4 thoughts on “Syria In Flames – OpEd

  • August 12, 2012 at 12:39 am

    The problem they face and the outcome they seek are far apart. It does not make it impossible but it is very difficult. For example a decisive military campaign of a short period by a conventional modern military can defeat the opposing force on the battlefield and leave the military structure intact. Like the initial phase of Iraq.

    The strategy being used in Syria by the FSA as they cannot defeat the opposing forces decisively in a short period of time, via battlefield superiority. Is to via attrition deconstruct of the over all structure of the military, this is what insurgency, guerrilla warfare aims to achieve, against a superior fighting force both technically an numerically.

    So it is very hard to stop just short of deconstructing the force structure and the military as a whole and achieve battlefield superiority over the enemy.

    Halt the offensives too early and the enemy will regroup, too late and the military will fall apart. Due to the compartmentalized nature of the command structure and units of the FSA you will find it hard to get accurate situational reports, and they will be conflicting in assessment. Then there is the issue of command and control to issue such orders due to the decentralized nature of the command structure.

    So if it was me I would be recruiting men from the refugee camps and FSA members for a trained and post Assad security force to provide demilitarized security of around 250,000 in their host countries.

    So if you get it wrong you have a back up and I question the ability to keep the Assad forces structure in place due reasons mentioned and whether that should guide overall battlefield strategy. The overall guide of the current strategy is post Assad, when the only objective should be defeating the regime.

  • August 12, 2012 at 12:47 am

    Otherwise by late 2013 military operations will have to cease, run the risk that Assad can regroup and economic warfare will have to be used until the regime collapses but the security forces stay intact. You have to adopt a strategic holding pattern, I could not say how long that would take, but the refugees are billeted until 2015/16. It could take that long.

  • August 12, 2012 at 12:53 am

    Too put it in simple terms the FSA cannot fight on the front lines and conduct 3 month military training on foreign soil at the same time. So the 250,000 FSA trained are reserve units and can be used to bolster front line units and provide security for the day after. It is the Bay of Pigs training up the Cuban’s in the US was a good idea, it was just the operation that failed.

  • August 12, 2012 at 1:38 am

    Why the FSA make ground on the regime, is because while the majority many not be well trained, the FSA is outgunned and out numbered, by a superior force structure.

    But it is the tempo of the FSA operations, that is their advantage. If the regime pulled back to regroup the FSA will push forward the tempo, strategic depth, regardless of the new FSA security bubbles. No rest for the regimes forces, no respite from the battle.

    That is why a strategic holding pattern could be a major mistake and allow Assad to regroup, even while economic warfare is used. A strategic holding pattern would go from security bubbles being held, to the ROE forced on the FSA by the SNC before it was junked an the war could go on for many more years, at least another three.
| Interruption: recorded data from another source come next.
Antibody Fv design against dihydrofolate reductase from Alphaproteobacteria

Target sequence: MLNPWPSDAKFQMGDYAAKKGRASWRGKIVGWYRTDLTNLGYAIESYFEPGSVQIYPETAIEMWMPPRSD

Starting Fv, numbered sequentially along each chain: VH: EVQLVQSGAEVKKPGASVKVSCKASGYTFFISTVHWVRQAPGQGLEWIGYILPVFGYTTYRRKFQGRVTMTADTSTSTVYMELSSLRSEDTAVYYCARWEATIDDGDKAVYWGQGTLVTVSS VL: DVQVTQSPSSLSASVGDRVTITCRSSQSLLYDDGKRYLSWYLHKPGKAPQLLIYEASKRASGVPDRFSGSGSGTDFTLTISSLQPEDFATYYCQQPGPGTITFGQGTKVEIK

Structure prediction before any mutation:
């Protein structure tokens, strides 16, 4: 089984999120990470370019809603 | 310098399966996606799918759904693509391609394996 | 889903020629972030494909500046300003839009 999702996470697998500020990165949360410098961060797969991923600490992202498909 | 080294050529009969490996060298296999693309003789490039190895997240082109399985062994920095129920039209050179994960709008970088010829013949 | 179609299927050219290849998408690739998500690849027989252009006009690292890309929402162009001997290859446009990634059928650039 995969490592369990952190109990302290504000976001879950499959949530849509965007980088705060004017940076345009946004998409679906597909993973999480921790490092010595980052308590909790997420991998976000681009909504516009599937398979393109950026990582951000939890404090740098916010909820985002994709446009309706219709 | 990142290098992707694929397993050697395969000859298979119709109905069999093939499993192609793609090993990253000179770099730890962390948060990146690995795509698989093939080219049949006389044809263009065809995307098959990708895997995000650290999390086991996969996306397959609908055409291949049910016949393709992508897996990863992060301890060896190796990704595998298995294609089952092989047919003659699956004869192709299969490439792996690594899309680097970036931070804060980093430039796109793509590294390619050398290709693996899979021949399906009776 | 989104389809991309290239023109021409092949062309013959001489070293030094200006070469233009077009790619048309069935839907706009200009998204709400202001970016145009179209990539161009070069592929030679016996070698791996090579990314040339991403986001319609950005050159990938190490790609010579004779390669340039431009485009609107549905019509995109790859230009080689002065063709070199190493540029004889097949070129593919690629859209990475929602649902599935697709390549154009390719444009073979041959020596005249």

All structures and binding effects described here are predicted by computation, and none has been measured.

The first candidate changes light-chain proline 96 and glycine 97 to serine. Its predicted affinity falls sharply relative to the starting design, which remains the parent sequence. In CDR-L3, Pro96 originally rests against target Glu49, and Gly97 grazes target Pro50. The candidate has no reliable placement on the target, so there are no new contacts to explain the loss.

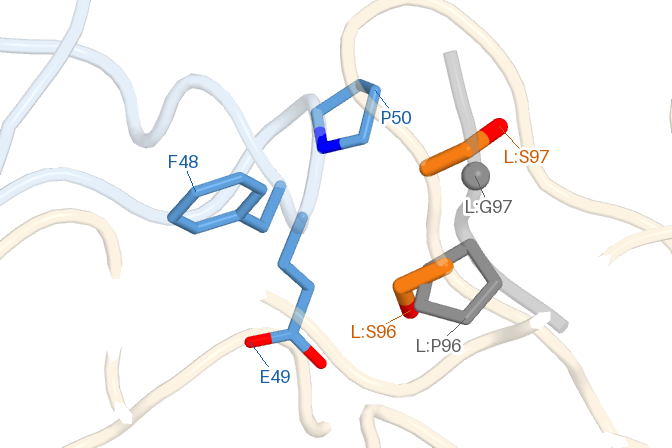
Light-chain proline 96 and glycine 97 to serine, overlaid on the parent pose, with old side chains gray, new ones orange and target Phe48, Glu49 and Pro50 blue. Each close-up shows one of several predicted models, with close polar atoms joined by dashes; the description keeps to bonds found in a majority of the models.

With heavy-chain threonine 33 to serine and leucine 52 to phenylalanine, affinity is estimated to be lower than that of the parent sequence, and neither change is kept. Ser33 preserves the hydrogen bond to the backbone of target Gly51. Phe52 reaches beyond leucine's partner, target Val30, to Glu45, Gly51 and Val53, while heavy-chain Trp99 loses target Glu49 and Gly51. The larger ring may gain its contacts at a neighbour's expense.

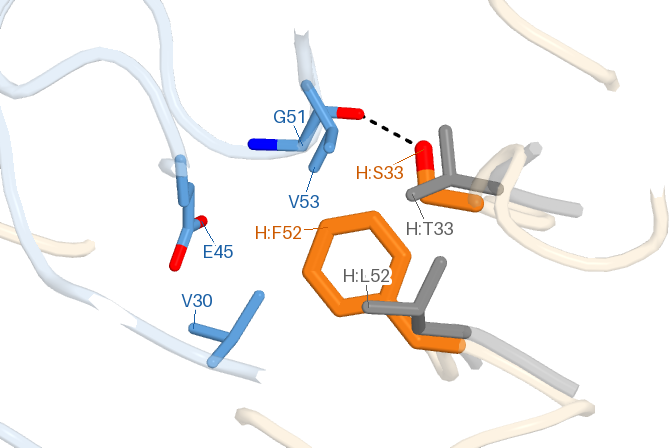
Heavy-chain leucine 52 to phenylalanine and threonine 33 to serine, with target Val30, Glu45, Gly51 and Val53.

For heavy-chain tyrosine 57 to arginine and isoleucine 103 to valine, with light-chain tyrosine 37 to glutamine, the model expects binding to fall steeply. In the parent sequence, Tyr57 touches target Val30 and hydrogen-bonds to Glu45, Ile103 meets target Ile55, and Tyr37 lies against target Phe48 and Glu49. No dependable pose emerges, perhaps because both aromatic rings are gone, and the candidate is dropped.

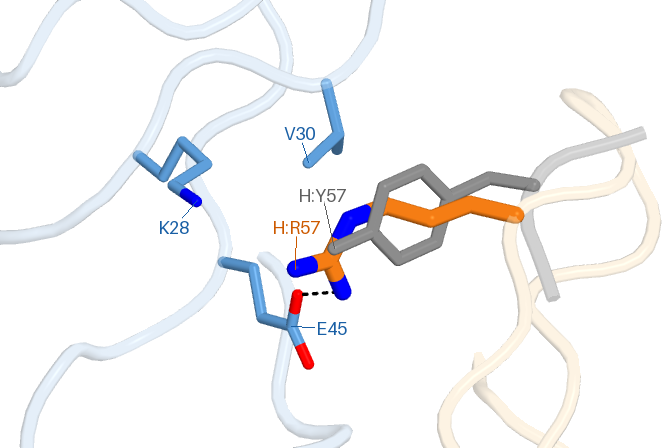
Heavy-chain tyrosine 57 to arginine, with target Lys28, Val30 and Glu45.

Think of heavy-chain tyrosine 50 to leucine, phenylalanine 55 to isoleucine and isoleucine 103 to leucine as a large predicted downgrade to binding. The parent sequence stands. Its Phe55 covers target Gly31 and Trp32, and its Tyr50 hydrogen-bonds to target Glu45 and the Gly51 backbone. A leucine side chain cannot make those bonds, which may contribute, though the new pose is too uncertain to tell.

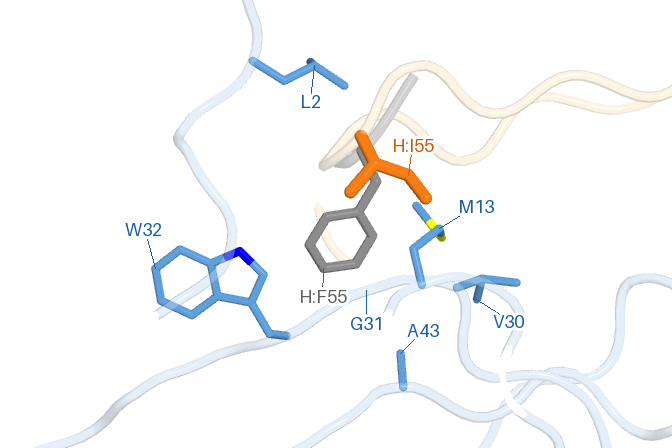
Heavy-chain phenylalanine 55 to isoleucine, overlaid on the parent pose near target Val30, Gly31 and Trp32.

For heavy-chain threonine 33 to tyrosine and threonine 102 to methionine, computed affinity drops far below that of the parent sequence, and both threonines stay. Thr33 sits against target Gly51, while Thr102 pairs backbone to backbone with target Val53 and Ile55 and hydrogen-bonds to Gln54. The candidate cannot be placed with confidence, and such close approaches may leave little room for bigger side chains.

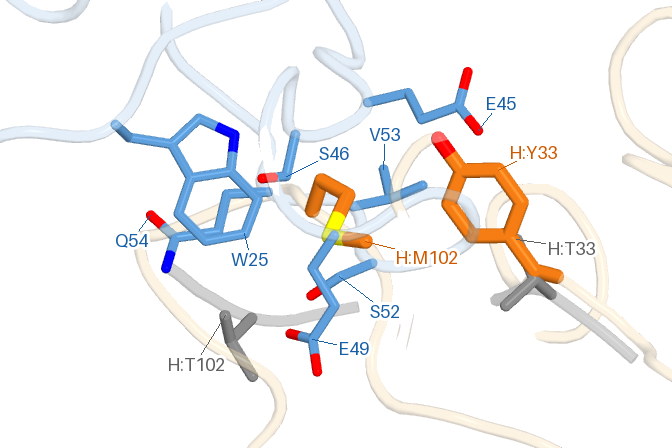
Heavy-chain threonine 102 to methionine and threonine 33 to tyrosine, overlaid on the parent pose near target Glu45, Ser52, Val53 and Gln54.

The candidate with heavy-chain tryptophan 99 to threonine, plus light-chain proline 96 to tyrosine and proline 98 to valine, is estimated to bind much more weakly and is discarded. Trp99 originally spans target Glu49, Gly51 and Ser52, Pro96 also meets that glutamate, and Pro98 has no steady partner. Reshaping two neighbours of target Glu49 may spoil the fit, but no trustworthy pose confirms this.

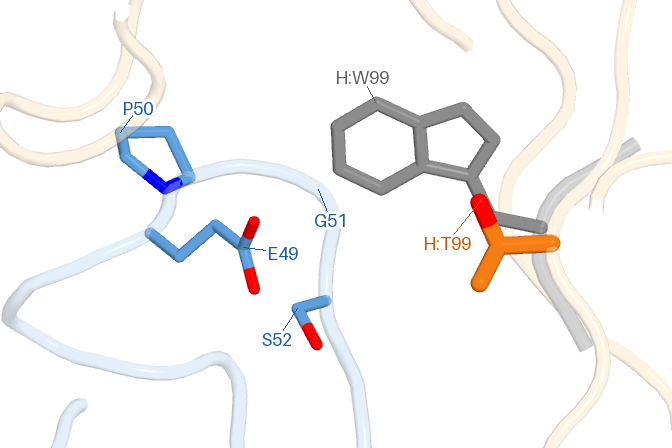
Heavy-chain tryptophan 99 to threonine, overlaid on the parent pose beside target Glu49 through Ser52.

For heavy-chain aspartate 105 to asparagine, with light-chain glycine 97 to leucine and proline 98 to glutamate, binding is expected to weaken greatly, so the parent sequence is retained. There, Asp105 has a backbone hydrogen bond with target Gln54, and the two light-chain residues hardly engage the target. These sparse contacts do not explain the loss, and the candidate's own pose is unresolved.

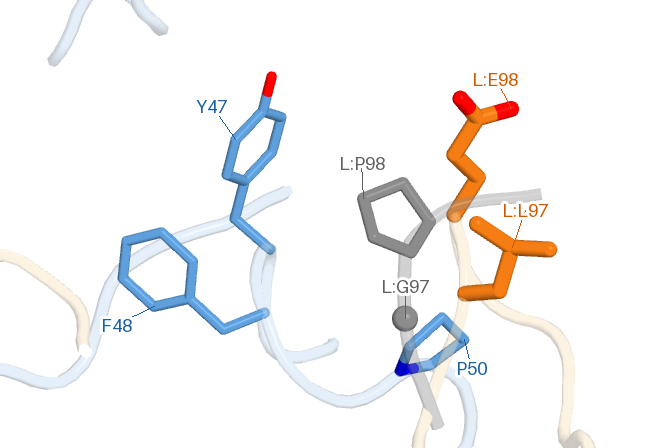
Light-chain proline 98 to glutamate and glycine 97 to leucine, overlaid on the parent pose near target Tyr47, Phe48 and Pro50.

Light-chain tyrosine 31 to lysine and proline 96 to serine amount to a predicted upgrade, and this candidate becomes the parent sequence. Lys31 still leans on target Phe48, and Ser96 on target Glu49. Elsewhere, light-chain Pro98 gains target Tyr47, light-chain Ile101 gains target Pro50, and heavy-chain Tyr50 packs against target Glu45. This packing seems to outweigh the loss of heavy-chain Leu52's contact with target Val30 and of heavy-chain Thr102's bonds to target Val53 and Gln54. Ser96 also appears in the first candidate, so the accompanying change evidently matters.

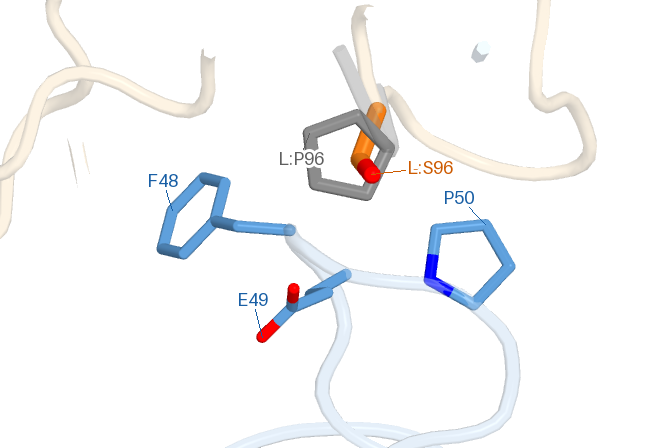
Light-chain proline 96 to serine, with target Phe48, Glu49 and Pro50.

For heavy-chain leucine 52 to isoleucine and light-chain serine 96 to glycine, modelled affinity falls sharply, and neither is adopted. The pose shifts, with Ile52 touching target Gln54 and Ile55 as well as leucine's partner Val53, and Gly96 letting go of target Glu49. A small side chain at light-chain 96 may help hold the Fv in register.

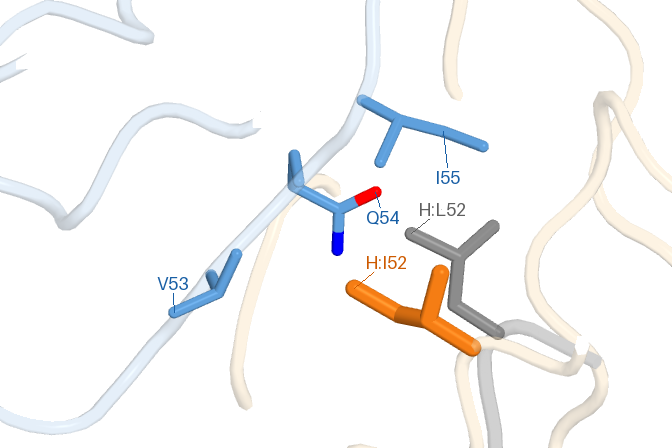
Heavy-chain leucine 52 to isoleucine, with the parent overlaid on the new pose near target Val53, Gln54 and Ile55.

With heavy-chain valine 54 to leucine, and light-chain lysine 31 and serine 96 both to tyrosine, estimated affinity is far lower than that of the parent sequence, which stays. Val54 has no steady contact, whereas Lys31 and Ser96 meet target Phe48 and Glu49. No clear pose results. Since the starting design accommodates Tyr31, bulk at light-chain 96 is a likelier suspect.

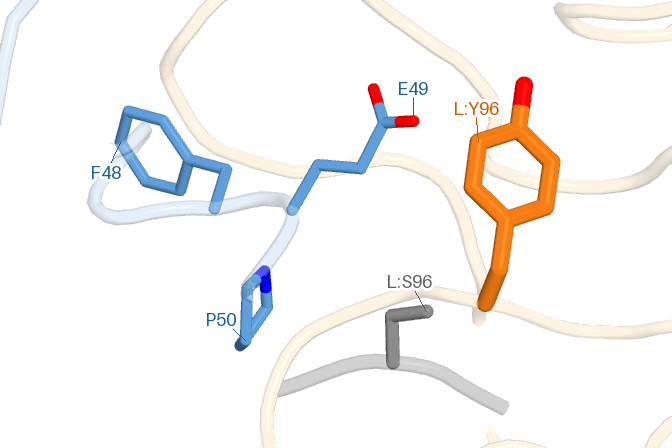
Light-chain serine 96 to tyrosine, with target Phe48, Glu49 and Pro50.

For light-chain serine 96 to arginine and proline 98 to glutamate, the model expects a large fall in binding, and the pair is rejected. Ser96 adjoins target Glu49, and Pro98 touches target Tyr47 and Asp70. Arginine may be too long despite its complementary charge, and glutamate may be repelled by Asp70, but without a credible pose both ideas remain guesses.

Including the beginning in 2011 to 2013, then two years of economic warfare till 2016, that is 7 years. And could end in a stalemate or defeat. It is more likely the war would be started all over again and the FSA would have to fight to get to the same point of the regime on the brink of collapse in 2013. Then either push on and the security forces will collapse anyway or another go at economic warfare which may allow Assad to regroup again.

    The FSA are tenacious and that is why the tactical retreats work for the FSA due to the higher tempo and which creates overall momentum, even when launching a tactical retreat, the FSA still have overall momentum, when looking at the overall big picture of the war.

    If people really wanted to swing the battle the FSA’s way night vision goggles would be supplied to the FSA. No point asking as it could not be obtained in the required numbers for the ANA.